*** Opening of Data for review ***

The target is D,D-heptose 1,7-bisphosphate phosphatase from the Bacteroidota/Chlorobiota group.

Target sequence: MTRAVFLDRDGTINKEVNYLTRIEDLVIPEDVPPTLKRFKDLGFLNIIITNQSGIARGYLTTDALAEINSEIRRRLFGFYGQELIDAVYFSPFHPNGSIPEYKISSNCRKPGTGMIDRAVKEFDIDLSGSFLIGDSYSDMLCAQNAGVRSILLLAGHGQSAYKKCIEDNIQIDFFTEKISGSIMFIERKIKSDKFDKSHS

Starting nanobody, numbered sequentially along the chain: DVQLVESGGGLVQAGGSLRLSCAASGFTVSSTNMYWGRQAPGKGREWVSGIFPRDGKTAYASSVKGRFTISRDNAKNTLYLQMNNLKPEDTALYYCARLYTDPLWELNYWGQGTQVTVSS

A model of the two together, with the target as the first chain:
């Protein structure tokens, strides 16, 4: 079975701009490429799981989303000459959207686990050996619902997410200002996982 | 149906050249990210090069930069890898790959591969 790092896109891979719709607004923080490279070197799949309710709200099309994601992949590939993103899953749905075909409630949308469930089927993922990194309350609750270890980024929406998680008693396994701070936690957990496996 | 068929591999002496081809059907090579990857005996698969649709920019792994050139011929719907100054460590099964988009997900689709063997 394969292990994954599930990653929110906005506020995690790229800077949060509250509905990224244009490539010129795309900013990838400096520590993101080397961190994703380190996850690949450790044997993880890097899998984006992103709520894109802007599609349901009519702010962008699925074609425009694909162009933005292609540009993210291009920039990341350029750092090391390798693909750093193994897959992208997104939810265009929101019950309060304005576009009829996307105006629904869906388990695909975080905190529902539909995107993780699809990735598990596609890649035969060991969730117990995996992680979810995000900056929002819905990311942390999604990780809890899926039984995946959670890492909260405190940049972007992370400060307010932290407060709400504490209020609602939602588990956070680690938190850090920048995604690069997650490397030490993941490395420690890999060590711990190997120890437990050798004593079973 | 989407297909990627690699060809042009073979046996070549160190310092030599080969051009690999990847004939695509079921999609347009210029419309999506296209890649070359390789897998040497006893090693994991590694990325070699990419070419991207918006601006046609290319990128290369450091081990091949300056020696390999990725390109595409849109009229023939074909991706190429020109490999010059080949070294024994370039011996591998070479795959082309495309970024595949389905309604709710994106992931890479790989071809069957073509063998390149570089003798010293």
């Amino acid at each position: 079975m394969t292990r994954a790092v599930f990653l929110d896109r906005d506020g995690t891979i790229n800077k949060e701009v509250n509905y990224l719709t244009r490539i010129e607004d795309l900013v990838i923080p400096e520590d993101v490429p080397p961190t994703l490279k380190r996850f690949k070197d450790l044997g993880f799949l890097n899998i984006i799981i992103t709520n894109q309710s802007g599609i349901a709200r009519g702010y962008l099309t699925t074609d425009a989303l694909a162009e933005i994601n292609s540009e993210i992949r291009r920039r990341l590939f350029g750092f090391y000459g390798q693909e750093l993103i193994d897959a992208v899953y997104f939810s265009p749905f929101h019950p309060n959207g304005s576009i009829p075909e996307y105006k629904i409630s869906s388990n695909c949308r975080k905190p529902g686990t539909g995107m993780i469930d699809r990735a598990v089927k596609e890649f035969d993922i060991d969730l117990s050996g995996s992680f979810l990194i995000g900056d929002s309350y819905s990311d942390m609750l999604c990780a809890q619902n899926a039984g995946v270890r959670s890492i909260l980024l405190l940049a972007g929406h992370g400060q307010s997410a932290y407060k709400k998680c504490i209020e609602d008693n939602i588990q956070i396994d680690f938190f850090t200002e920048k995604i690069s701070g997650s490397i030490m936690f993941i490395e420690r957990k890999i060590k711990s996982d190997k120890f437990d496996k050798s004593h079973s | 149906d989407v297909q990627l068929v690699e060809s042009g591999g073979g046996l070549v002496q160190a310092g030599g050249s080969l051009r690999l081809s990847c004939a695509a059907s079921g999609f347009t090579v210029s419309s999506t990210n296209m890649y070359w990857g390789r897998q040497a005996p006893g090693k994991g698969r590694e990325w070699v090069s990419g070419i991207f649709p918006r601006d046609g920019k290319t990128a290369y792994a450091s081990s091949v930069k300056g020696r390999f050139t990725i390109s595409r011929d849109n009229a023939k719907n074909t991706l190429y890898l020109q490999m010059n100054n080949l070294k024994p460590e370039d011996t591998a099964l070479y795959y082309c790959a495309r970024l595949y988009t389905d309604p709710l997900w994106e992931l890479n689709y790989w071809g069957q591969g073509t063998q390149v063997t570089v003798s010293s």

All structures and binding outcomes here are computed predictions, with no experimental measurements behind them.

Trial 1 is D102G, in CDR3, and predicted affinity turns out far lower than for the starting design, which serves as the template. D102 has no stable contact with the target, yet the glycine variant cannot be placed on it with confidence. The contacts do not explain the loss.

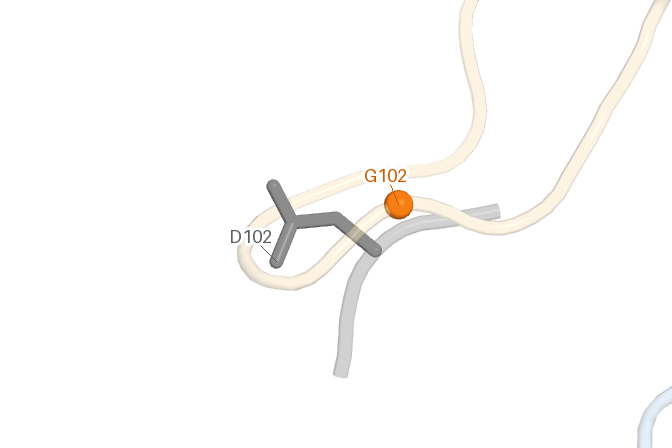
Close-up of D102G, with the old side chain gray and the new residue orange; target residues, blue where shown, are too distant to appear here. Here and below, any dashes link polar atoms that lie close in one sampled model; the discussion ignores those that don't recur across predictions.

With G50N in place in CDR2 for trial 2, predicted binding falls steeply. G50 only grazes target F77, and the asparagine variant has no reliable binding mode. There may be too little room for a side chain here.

*** Close of Data for review ***

Copy back the listing above exactly, but only from the line with "Starting nanobody, numbered" through the line with "A model of the", both ends included.

Starting nanobody, numbered sequentially along the chain: DVQLVESGGGLVQAGGSLRLSCAASGFTVSSTNMYWGRQAPGKGREWVSGIFPRDGKTAYASSVKGRFTISRDNAKNTLYLQMNNLKPEDTALYYCARLYTDPLWELNYWGQGTQVTVSS

A model of the two together, with the target as the first chain:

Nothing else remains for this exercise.